Problem details: Only the lines below from the one containing "The target is" to the one containing "Computed backbone of" should be repeated, both included and unchanged.

(Dataset records)
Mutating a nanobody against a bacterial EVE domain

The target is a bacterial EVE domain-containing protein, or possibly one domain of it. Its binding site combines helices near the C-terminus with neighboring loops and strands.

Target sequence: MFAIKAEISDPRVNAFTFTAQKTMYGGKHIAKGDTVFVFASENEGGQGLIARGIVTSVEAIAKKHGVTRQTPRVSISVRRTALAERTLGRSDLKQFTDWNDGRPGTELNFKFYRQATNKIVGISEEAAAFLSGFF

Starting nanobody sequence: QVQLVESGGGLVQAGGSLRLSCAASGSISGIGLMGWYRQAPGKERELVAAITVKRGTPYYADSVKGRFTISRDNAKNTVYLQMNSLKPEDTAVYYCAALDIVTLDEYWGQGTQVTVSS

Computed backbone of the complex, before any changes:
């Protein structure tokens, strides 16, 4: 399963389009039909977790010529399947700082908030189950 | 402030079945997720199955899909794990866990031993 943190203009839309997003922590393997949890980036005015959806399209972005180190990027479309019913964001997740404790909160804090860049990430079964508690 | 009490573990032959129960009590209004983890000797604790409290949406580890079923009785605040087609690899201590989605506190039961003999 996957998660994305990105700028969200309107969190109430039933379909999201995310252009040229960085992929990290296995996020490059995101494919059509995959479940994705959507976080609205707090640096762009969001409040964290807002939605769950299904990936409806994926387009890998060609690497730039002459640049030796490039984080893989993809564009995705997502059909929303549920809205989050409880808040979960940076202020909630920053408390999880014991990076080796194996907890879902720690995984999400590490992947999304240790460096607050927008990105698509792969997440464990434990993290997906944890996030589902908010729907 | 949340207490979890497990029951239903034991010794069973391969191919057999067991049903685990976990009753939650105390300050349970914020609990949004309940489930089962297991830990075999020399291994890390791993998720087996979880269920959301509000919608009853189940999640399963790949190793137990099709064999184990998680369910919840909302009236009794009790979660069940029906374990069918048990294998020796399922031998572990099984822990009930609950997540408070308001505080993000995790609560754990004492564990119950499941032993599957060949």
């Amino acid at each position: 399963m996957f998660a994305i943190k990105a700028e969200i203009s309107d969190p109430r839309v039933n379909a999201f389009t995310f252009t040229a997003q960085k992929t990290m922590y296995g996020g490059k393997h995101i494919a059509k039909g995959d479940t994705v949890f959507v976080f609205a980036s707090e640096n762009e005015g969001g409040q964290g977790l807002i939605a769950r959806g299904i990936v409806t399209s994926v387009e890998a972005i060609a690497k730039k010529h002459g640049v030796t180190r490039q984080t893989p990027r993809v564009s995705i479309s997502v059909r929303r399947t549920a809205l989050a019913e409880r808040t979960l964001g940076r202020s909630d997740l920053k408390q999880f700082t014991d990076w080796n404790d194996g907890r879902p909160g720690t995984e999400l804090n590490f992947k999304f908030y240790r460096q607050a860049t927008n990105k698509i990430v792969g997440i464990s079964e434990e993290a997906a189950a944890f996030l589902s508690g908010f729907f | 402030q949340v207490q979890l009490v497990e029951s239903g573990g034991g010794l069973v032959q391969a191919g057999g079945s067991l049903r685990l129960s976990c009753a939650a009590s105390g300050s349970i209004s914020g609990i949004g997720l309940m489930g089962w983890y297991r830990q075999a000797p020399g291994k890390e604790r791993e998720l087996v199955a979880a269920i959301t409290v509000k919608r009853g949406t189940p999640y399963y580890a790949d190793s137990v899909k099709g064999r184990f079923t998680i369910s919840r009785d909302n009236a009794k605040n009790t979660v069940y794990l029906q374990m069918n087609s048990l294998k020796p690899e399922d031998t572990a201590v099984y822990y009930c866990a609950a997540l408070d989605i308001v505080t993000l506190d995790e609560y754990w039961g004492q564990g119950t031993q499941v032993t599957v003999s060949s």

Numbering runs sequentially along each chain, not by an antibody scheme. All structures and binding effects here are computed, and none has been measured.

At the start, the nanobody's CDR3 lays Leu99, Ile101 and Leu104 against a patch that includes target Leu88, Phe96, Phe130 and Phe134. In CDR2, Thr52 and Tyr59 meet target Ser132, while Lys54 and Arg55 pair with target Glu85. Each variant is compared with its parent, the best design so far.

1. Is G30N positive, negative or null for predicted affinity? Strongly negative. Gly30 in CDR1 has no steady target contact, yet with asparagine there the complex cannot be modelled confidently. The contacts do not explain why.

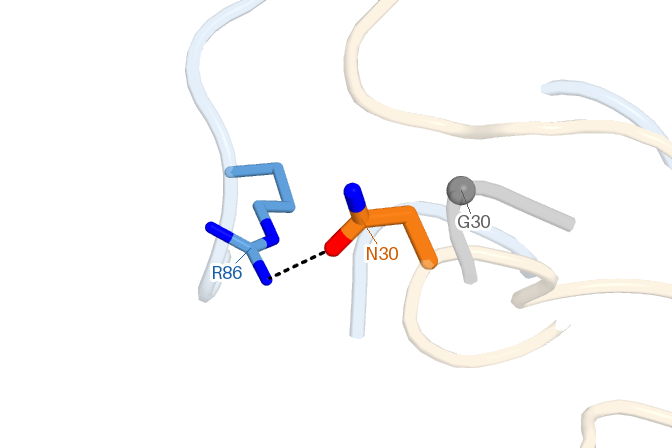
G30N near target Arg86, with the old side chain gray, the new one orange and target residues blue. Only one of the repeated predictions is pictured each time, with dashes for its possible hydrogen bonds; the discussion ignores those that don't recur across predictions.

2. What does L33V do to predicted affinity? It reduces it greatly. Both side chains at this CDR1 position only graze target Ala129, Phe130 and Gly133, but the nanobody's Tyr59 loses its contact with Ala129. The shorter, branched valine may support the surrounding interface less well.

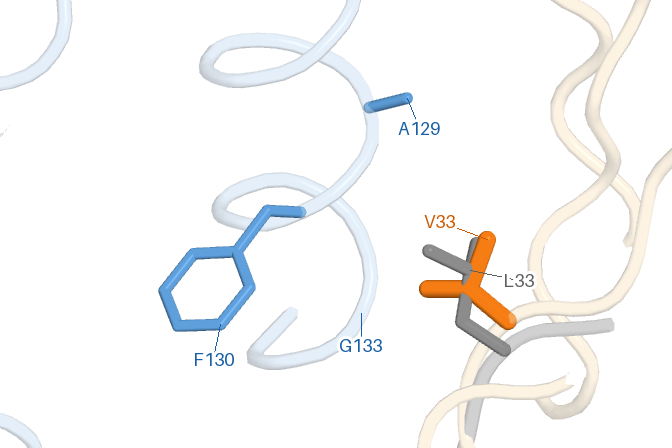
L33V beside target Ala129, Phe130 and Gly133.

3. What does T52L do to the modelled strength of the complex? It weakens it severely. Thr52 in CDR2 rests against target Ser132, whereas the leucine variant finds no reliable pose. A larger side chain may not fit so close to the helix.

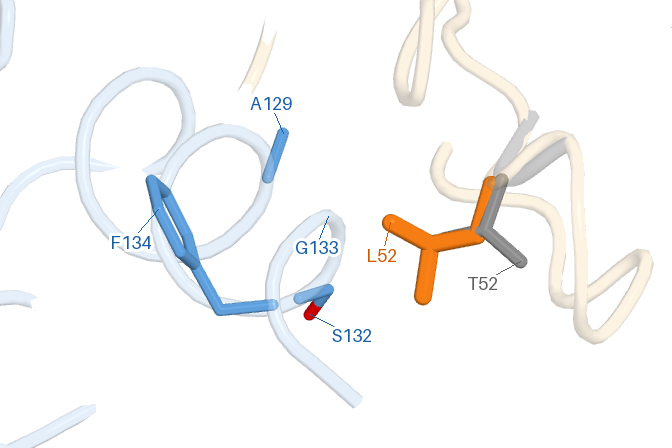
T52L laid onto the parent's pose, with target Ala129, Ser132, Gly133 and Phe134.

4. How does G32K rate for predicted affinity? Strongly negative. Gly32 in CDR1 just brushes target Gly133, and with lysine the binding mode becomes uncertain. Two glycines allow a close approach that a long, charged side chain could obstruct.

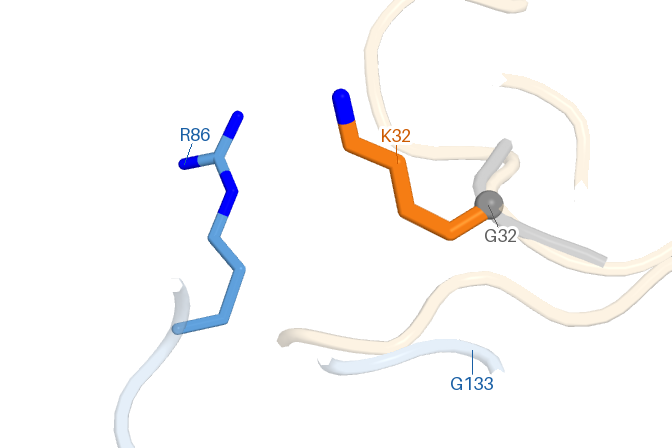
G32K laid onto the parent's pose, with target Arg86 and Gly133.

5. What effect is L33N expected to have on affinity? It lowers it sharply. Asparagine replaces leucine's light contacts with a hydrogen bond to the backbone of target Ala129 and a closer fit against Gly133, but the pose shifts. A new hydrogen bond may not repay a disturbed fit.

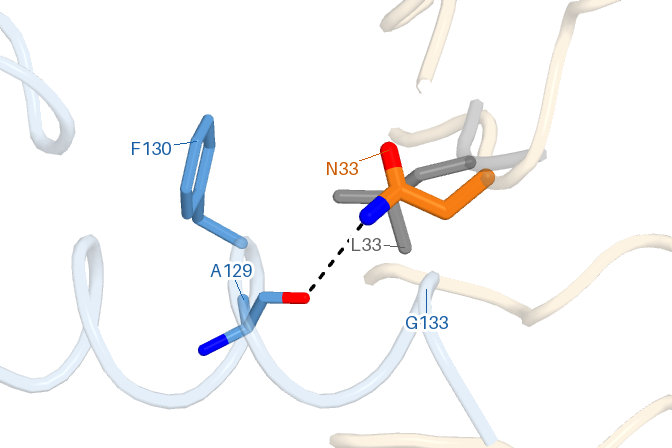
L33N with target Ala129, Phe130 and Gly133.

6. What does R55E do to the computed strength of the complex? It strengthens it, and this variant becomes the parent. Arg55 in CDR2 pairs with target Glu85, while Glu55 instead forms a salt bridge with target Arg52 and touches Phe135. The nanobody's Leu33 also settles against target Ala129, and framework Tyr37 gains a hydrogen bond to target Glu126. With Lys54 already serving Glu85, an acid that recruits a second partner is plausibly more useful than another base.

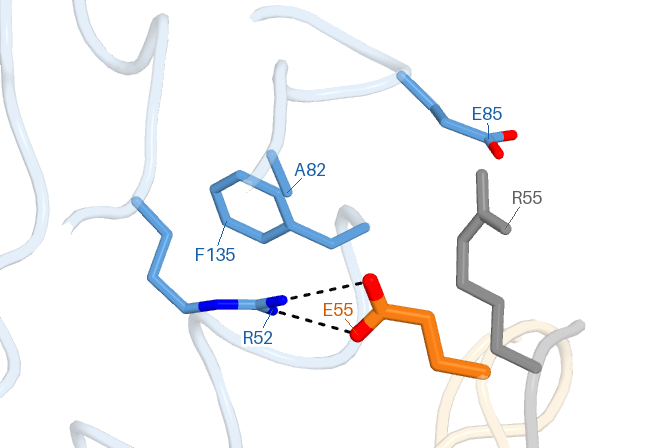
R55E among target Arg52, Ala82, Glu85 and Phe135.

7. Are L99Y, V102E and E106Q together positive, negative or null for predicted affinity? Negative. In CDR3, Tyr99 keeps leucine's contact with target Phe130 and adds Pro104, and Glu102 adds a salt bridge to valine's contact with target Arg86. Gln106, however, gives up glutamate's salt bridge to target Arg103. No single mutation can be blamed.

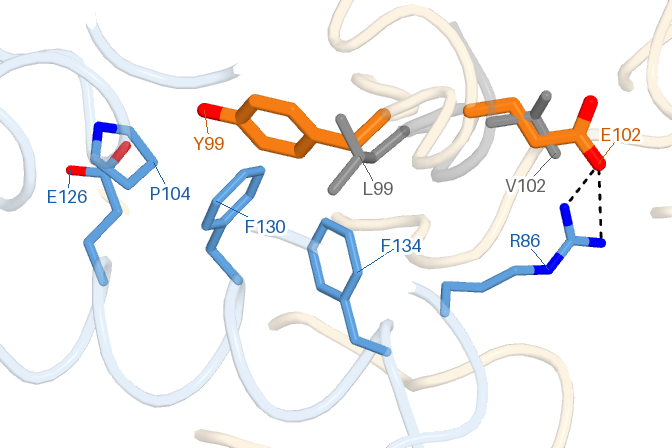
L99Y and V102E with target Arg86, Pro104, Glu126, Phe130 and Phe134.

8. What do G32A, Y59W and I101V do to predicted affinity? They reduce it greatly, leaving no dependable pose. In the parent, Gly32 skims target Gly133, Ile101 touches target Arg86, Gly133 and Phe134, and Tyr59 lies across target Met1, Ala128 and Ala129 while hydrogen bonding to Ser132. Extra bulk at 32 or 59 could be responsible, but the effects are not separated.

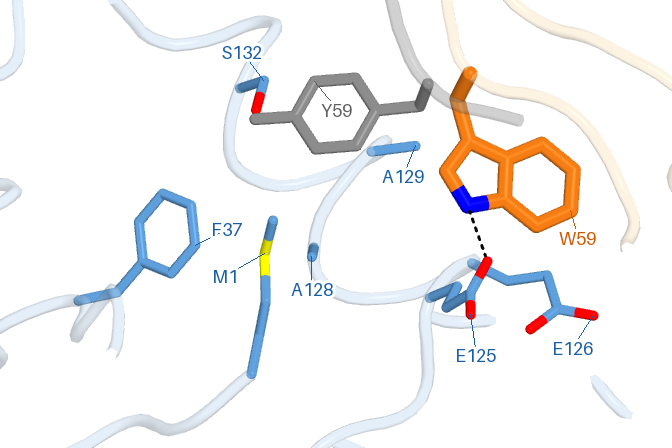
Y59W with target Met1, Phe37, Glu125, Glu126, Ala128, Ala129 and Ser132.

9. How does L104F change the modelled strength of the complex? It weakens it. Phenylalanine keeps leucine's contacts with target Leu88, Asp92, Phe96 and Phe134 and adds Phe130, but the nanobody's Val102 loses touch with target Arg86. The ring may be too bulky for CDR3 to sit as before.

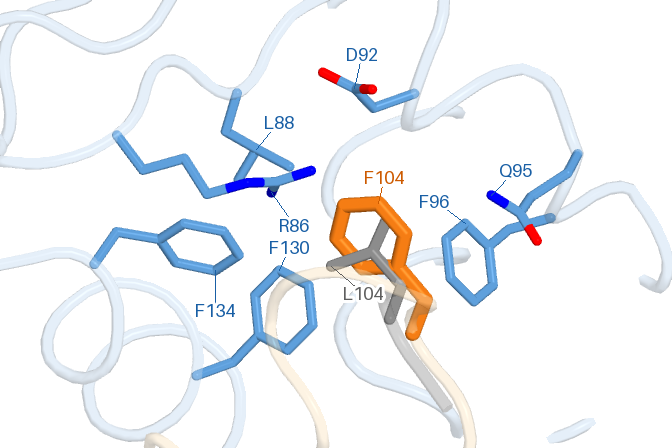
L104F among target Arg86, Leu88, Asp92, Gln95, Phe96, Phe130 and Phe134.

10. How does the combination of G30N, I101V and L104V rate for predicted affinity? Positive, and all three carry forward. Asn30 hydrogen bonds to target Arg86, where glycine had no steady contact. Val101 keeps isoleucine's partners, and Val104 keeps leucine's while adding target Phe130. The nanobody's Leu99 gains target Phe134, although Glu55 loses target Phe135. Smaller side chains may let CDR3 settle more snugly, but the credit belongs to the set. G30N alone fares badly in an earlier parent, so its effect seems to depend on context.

Solution:
The target is a bacterial EVE domain-containing protein, or possibly one domain of it. Its binding site combines helices near the C-terminus with neighboring loops and strands.

Target sequence: MFAIKAEISDPRVNAFTFTAQKTMYGGKHIAKGDTVFVFASENEGGQGLIARGIVTSVEAIAKKHGVTRQTPRVSISVRRTALAERTLGRSDLKQFTDWNDGRPGTELNFKFYRQATNKIVGISEEAAAFLSGFF

Starting nanobody sequence: QVQLVESGGGLVQAGGSLRLSCAASGSISGIGLMGWYRQAPGKERELVAAITVKRGTPYYADSVKGRFTISRDNAKNTVYLQMNSLKPEDTAVYYCAALDIVTLDEYWGQGTQVTVSS

Computed backbone of the complex, before any changes:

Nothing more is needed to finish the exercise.